• _Problem description_
Nothing but the lines from the start of the records through the line that contains "structure tokens, strides" is to be copied, and each is to be copied exactly.

═══

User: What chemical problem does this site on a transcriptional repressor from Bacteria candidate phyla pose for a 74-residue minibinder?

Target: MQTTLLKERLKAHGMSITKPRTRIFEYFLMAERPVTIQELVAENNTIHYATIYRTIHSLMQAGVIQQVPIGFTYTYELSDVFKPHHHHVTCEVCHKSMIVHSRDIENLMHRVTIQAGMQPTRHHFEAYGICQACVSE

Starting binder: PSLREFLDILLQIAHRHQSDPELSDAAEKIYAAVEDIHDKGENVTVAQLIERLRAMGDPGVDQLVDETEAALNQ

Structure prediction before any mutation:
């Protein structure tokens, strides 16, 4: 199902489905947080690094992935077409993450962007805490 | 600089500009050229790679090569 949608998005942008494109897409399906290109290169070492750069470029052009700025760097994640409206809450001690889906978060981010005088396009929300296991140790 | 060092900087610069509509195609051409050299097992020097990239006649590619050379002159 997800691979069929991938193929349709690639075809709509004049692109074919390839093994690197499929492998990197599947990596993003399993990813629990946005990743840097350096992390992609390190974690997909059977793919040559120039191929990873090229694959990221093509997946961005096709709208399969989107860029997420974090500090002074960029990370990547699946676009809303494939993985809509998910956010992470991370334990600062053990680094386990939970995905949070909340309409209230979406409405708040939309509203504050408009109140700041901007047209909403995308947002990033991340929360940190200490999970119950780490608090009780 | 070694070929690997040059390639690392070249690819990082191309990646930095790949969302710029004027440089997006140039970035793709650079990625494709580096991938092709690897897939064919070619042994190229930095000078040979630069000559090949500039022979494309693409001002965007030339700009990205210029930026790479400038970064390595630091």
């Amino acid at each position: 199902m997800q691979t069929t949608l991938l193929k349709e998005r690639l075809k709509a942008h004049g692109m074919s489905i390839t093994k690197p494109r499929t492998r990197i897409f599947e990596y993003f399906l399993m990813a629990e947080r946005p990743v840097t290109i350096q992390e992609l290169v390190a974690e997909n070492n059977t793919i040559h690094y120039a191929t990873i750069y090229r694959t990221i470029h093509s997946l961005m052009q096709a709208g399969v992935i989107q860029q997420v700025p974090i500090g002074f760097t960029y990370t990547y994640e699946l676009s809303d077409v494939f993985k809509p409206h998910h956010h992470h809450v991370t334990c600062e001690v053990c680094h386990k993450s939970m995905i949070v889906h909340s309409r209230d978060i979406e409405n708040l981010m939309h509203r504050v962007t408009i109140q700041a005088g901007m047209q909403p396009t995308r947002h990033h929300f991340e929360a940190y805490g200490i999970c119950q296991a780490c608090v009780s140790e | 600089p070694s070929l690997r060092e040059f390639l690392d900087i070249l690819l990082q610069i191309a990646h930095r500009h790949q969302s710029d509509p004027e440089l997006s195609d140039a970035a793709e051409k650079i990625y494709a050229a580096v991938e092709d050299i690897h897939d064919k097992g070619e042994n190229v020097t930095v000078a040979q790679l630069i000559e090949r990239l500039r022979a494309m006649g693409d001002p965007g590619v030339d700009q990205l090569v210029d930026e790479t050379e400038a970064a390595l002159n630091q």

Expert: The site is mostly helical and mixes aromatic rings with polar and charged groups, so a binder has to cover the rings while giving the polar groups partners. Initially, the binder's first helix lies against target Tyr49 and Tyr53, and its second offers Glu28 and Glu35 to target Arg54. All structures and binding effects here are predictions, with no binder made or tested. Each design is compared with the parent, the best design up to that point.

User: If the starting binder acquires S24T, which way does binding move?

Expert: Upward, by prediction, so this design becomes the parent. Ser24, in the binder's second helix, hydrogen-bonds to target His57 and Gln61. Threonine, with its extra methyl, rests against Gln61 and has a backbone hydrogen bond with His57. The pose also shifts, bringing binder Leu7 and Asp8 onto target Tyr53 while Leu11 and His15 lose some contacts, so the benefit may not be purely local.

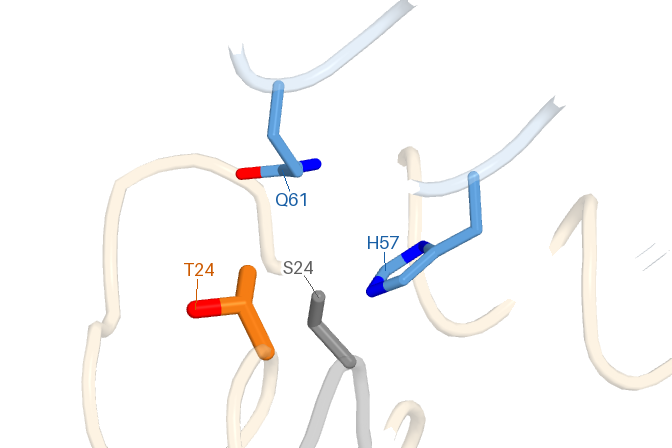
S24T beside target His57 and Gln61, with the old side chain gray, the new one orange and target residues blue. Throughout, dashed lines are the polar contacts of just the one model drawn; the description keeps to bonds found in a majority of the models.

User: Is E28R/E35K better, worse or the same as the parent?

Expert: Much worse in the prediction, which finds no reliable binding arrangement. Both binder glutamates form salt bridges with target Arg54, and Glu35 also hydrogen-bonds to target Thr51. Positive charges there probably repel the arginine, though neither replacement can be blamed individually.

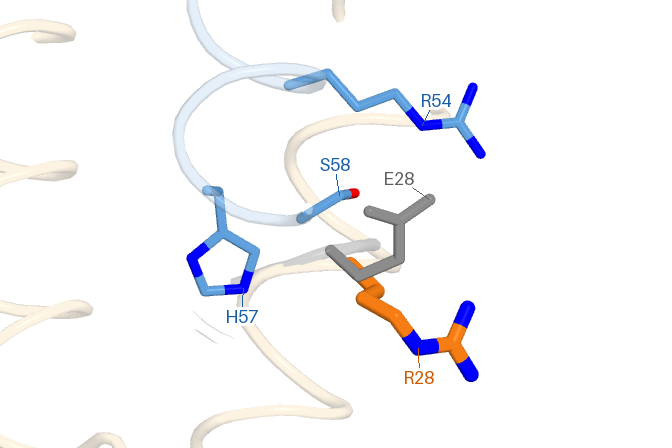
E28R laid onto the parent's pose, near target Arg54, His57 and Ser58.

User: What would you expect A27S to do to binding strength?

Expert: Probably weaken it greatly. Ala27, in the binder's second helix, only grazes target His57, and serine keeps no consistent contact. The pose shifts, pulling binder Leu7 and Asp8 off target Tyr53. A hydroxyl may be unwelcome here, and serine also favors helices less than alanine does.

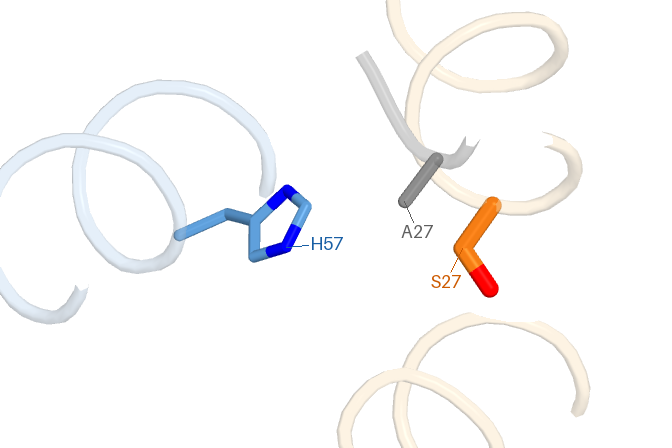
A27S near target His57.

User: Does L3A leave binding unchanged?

═══

• _Exercise result_
User: What chemical problem does this site on a transcriptional repressor from Bacteria candidate phyla pose for a 74-residue minibinder?

Target: MQTTLLKERLKAHGMSITKPRTRIFEYFLMAERPVTIQELVAENNTIHYATIYRTIHSLMQAGVIQQVPIGFTYTYELSDVFKPHHHHVTCEVCHKSMIVHSRDIENLMHRVTIQAGMQPTRHHFEAYGICQACVSE

Starting binder: PSLREFLDILLQIAHRHQSDPELSDAAEKIYAAVEDIHDKGENVTVAQLIERLRAMGDPGVDQLVDETEAALNQ

Structure prediction before any mutation:
């Protein structure tokens, strides 16, 4: 199902489905947080690094992935077409993450962007805490 | 600089500009050229790679090569 949608998005942008494109897409399906290109290169070492750069470029052009700025760097994640409206809450001690889906978060981010005088396009929300296991140790 | 060092900087610069509509195609051409050299097992020097990239006649590619050379002159 997800691979069929991938193929349709690639075809709509004049692109074919390839093994690197499929492998990197599947990596993003399993990813629990946005990743840097350096992390992609390190974690997909059977793919040559120039191929990873090229694959990221093509997946961005096709709208399969989107860029997420974090500090002074960029990370990547699946676009809303494939993985809509998910956010992470991370334990600062053990680094386990939970995905949070909340309409209230979406409405708040939309509203504050408009109140700041901007047209909403995308947002990033991340929360940190200490999970119950780490608090009780 | 070694070929690997040059390639690392070249690819990082191309990646930095790949969302710029004027440089997006140039970035793709650079990625494709580096991938092709690897897939064919070619042994190229930095000078040979630069000559090949500039022979494309693409001002965007030339700009990205210029930026790479400038970064390595630091």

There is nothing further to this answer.